Pippa (L) and Claire (R) take Miselene (MIDDLE) for a walk

Wednesday, October 27, 2010



Gina and a friend in NICU
 

Haiti Day 4-Tuesday

When you commit to going to Haiti, you do so imagining the worst, hoping for the best, expecting.....WHAT?  That it's going to be a vaction?  That, somehow, the attention and the disease and the hundreds of thousands of dead Haitians and millions of homeless Haitians are pretending.  This is not the Truman Show.

Part of our team tapped out today.  In the middle of their shift, 5 people walked away from patients and went home.  Just like that.  POOF!  Gone!  No documentation, no meds, no report, no care, no coverage.......nothing!  No integrity, no regard, no class.... STUNNING!  How do nurses do this?

The remaining team in the PICU/NICU is just amazing.  2 nurses returned from St. Marc's Cholera-palooza and joined in the fun here.  Jerome, who was sick and awakened to cover the mess, is a madman.  It's pretty cool to be a part of such a dedicated team.  And embarrassing to think that the 5 who left represented us in this way.  It's making the rest of us work harder to improve the perception that when things get tough we can just tap out.

Haiti- My sanctuary


Jerome having lunch at my sanctuary.
 There is very little about this place in Haiti that is peaceful.  There is chaos in the streets.  Cholera is not too far away.  Creature comforts from home are missing (some of them...).  Where and how to find some peace????  Believe it or not, I found it.....at a picnic table.


Yes, a picnic table.

Truthfully, it's not so much a picnic table so much as a hunk of plywood on some wooden scraps turned into benches.  However, its place at this hospital is as important as some of the units and the people that work in them. 

In between the administration building, the OR, lab, and the driveway to the hospital is this small area under a tree, built up by brick and hidden by some plants.  These plants are in bloom, some of them with tropical flowers.  Others are just snake plants.  Lizards run around back here and the chicken, affectionately named LUPPER ('cause he's gonna be one soon!) seems to hang out back here too.  Trash seems to migrate here, as well.  I found it when  while I was looking for a quiet place to eat.  Sacked out back there, with my water and notebook, it's not post-earthquake Haiti anymore.  It is my sanctuary.

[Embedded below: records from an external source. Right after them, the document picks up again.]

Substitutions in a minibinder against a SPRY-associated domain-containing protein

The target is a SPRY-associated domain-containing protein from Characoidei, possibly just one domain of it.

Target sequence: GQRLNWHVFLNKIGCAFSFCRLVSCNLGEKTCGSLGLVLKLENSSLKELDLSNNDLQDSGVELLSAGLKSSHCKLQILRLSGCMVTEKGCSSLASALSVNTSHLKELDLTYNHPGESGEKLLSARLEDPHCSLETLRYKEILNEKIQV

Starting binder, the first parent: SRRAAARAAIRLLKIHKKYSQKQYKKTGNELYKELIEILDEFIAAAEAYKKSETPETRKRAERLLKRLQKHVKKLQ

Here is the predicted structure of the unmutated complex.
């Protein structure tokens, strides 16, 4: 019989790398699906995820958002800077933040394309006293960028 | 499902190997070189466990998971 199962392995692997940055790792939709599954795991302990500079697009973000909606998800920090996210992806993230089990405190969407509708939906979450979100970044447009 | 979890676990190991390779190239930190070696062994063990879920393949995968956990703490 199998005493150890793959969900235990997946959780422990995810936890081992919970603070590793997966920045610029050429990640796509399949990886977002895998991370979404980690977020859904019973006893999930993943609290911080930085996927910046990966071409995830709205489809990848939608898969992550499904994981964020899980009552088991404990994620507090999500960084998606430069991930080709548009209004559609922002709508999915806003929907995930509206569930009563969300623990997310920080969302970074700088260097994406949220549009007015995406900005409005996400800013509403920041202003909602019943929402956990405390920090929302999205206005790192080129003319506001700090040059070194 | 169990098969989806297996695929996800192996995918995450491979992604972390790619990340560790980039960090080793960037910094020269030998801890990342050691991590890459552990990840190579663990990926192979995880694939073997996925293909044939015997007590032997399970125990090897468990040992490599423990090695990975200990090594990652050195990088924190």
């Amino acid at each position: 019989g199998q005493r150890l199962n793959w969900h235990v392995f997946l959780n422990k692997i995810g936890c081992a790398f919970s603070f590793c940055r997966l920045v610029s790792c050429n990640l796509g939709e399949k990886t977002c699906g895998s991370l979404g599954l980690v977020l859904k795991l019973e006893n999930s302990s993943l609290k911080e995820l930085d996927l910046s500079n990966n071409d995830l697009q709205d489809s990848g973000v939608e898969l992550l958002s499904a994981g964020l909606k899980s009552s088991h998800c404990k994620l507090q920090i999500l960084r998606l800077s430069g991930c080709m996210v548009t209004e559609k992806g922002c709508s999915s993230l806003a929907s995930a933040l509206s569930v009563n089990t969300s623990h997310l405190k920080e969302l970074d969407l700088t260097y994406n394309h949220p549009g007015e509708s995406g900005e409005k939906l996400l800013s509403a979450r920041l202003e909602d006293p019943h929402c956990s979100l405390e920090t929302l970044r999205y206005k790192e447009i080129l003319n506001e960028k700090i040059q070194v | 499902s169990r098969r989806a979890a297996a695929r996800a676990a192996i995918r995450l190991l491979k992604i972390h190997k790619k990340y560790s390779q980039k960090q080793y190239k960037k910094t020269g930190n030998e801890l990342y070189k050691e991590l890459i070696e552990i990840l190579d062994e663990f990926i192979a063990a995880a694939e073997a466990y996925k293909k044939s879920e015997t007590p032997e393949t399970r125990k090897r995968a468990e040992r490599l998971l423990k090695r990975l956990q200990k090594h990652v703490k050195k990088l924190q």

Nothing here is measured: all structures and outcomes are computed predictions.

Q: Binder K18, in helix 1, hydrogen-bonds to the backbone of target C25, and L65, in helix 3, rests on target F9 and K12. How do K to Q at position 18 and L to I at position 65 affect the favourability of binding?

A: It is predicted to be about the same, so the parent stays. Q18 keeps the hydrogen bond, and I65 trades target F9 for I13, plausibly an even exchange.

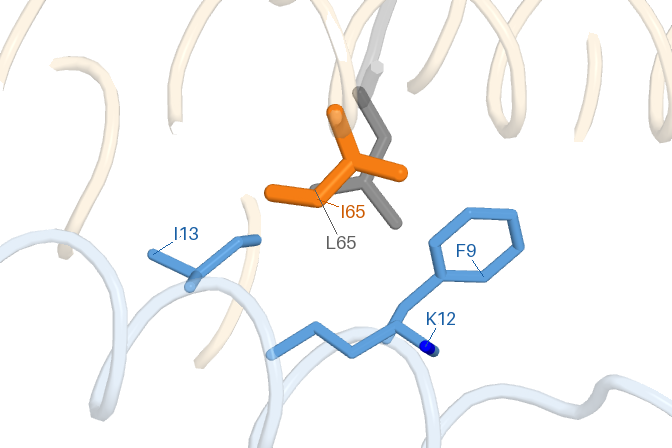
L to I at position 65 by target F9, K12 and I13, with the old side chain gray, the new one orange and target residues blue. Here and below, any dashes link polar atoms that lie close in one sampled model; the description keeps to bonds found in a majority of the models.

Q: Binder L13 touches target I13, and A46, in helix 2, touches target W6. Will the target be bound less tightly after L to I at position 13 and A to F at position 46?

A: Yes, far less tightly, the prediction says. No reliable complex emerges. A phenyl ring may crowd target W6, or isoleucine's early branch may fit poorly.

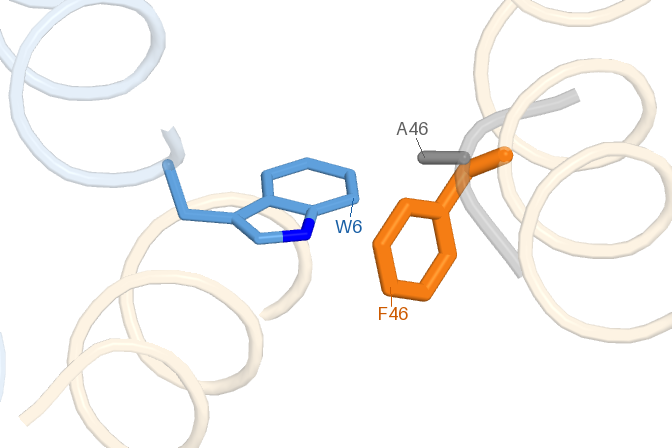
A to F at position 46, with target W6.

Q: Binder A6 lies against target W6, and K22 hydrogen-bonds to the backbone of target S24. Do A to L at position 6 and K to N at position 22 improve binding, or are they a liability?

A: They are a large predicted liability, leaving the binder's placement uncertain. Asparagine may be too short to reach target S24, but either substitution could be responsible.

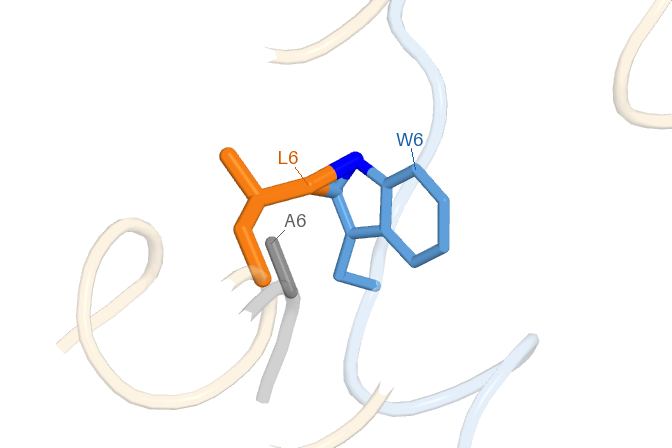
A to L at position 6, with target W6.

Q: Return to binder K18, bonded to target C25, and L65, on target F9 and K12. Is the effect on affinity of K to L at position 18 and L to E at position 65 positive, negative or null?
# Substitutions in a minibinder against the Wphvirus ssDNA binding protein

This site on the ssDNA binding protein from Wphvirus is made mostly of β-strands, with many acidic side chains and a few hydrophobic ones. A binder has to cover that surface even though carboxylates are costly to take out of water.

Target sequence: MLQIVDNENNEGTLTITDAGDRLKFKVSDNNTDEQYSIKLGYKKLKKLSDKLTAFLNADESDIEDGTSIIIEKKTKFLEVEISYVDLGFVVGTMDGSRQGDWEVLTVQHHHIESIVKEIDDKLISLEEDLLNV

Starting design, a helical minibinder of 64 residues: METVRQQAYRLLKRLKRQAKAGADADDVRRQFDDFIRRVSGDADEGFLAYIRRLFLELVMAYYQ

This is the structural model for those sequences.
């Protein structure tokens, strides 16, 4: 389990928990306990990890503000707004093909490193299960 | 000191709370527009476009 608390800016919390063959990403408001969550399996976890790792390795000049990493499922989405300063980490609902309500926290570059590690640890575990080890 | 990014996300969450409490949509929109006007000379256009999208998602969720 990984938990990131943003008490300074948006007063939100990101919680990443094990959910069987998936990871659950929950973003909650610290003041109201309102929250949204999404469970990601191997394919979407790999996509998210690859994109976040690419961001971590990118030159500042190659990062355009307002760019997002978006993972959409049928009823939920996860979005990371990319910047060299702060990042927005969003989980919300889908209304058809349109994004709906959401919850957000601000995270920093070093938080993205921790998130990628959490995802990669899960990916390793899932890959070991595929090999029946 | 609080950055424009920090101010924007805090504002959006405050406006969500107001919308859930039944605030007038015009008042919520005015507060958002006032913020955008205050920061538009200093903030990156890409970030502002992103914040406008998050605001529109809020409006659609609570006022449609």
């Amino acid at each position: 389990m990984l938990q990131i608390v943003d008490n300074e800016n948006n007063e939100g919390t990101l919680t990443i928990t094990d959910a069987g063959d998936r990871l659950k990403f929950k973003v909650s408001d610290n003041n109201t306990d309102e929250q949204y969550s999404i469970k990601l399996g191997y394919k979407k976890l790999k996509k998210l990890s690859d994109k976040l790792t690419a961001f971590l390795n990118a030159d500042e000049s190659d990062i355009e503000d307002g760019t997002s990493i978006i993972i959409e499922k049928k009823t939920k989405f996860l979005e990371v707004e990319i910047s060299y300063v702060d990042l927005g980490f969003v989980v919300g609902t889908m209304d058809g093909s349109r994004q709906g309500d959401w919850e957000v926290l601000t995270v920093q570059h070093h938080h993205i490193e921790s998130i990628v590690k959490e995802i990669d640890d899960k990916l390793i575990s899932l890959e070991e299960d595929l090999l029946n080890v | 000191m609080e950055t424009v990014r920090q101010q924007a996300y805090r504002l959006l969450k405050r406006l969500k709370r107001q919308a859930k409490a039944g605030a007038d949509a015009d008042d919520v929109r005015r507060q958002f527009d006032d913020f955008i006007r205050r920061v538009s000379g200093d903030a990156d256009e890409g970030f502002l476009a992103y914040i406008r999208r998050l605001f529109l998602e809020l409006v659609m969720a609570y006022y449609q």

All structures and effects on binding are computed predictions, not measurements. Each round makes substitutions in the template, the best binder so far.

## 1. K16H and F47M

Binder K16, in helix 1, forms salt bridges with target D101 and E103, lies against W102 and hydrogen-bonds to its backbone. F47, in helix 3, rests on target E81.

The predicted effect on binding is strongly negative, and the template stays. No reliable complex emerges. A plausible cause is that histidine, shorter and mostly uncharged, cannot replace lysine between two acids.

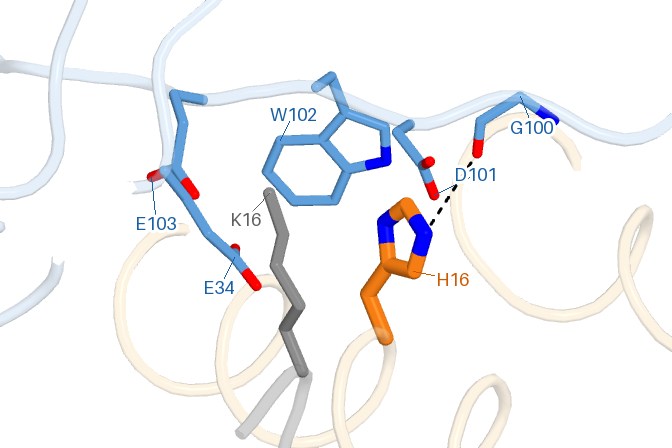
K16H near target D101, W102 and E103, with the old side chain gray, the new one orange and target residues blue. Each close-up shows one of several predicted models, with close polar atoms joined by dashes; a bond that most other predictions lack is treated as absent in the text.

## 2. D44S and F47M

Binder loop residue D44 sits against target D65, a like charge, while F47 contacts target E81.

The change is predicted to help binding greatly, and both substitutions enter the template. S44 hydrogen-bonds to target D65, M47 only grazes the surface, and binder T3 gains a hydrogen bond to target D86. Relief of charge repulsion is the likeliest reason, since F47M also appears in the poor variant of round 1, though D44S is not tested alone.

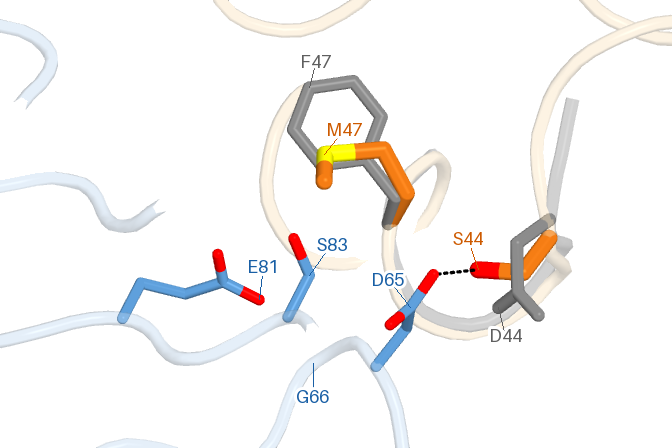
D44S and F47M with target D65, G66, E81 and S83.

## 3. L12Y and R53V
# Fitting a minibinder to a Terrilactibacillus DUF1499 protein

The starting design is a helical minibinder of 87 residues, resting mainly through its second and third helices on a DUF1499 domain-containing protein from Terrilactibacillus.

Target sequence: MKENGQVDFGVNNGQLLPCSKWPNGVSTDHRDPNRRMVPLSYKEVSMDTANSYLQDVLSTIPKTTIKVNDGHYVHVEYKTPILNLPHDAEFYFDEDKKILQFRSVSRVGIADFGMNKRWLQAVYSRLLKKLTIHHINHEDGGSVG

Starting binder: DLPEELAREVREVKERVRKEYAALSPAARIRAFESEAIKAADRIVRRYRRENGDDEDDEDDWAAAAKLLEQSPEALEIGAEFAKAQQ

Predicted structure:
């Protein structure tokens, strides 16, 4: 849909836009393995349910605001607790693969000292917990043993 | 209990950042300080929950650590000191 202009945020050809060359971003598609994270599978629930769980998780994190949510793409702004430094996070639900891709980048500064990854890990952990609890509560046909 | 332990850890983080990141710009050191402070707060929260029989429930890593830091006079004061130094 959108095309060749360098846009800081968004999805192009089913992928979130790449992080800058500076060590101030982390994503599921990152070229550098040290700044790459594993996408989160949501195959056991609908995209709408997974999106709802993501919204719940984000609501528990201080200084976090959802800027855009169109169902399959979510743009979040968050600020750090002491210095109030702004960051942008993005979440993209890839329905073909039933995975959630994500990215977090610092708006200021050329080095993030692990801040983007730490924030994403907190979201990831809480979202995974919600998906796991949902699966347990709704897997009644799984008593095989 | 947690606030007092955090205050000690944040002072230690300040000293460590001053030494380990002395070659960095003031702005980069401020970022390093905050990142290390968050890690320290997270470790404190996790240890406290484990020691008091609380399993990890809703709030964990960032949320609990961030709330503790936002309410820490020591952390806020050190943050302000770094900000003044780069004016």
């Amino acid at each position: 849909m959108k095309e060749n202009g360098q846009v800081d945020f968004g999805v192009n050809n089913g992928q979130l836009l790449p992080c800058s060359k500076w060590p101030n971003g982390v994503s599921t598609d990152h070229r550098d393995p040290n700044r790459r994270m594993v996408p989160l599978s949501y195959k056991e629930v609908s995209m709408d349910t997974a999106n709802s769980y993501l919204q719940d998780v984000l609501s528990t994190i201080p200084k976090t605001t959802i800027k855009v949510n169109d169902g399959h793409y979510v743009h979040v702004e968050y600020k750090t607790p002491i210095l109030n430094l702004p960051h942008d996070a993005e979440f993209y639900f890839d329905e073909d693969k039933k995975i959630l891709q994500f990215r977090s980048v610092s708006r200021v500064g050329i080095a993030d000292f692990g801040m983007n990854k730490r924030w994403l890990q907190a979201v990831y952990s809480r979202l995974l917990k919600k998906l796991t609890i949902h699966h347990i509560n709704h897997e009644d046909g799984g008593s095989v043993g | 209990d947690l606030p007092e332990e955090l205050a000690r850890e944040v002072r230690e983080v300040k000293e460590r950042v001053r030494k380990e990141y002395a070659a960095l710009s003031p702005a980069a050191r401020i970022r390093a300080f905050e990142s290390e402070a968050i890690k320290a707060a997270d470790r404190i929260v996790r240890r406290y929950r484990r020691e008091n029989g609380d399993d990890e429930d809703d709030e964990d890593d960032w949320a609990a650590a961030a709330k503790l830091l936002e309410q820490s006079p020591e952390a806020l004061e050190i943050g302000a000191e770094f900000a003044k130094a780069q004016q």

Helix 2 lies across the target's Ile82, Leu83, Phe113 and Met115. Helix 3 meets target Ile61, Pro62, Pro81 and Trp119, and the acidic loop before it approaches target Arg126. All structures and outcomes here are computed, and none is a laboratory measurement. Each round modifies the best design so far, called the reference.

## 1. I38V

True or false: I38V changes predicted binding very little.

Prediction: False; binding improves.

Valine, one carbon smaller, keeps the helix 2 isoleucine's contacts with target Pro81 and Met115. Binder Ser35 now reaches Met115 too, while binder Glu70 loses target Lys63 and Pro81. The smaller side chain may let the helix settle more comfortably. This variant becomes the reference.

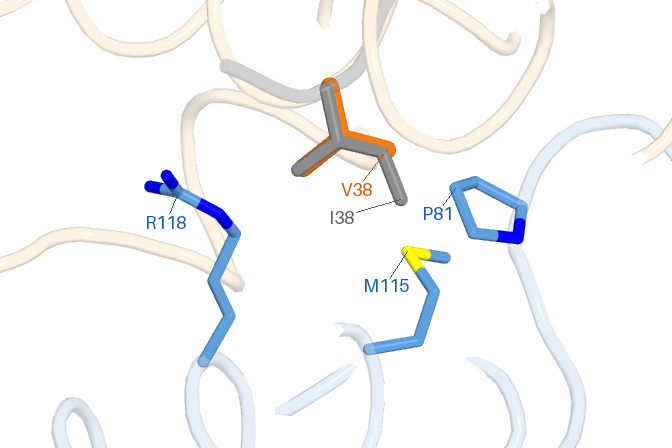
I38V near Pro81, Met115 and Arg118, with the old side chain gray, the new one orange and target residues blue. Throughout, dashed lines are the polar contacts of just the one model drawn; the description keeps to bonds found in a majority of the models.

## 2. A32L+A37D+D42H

Locals wander through here, laughing and singing, always talking cheerfully.  The team (those that have remained) also finds the place ripe for laughing and hanging out.  Gina and I eat lunch back here.  Jerome and Billy tell transport stories bqck here.  We've enjoyed the Haitian beer back here.  We eat our rice and beans here, drink our water here, try hard not to gag at the smells around us back here.  This place, the picnic table, is where I find peace down here.

There is no year-old dying from a simple surgery here.  No multiple unsuccessful IV attempts here.  No family member asking for food here (although I did give my meals away and drank water only here today).  No IVs run dry here.  No antibiotics are skipped here.  No language barriers here.  No cholera here.  No intermittent ANYTHING here.

And I flew all this way and found peace....at a picnic table.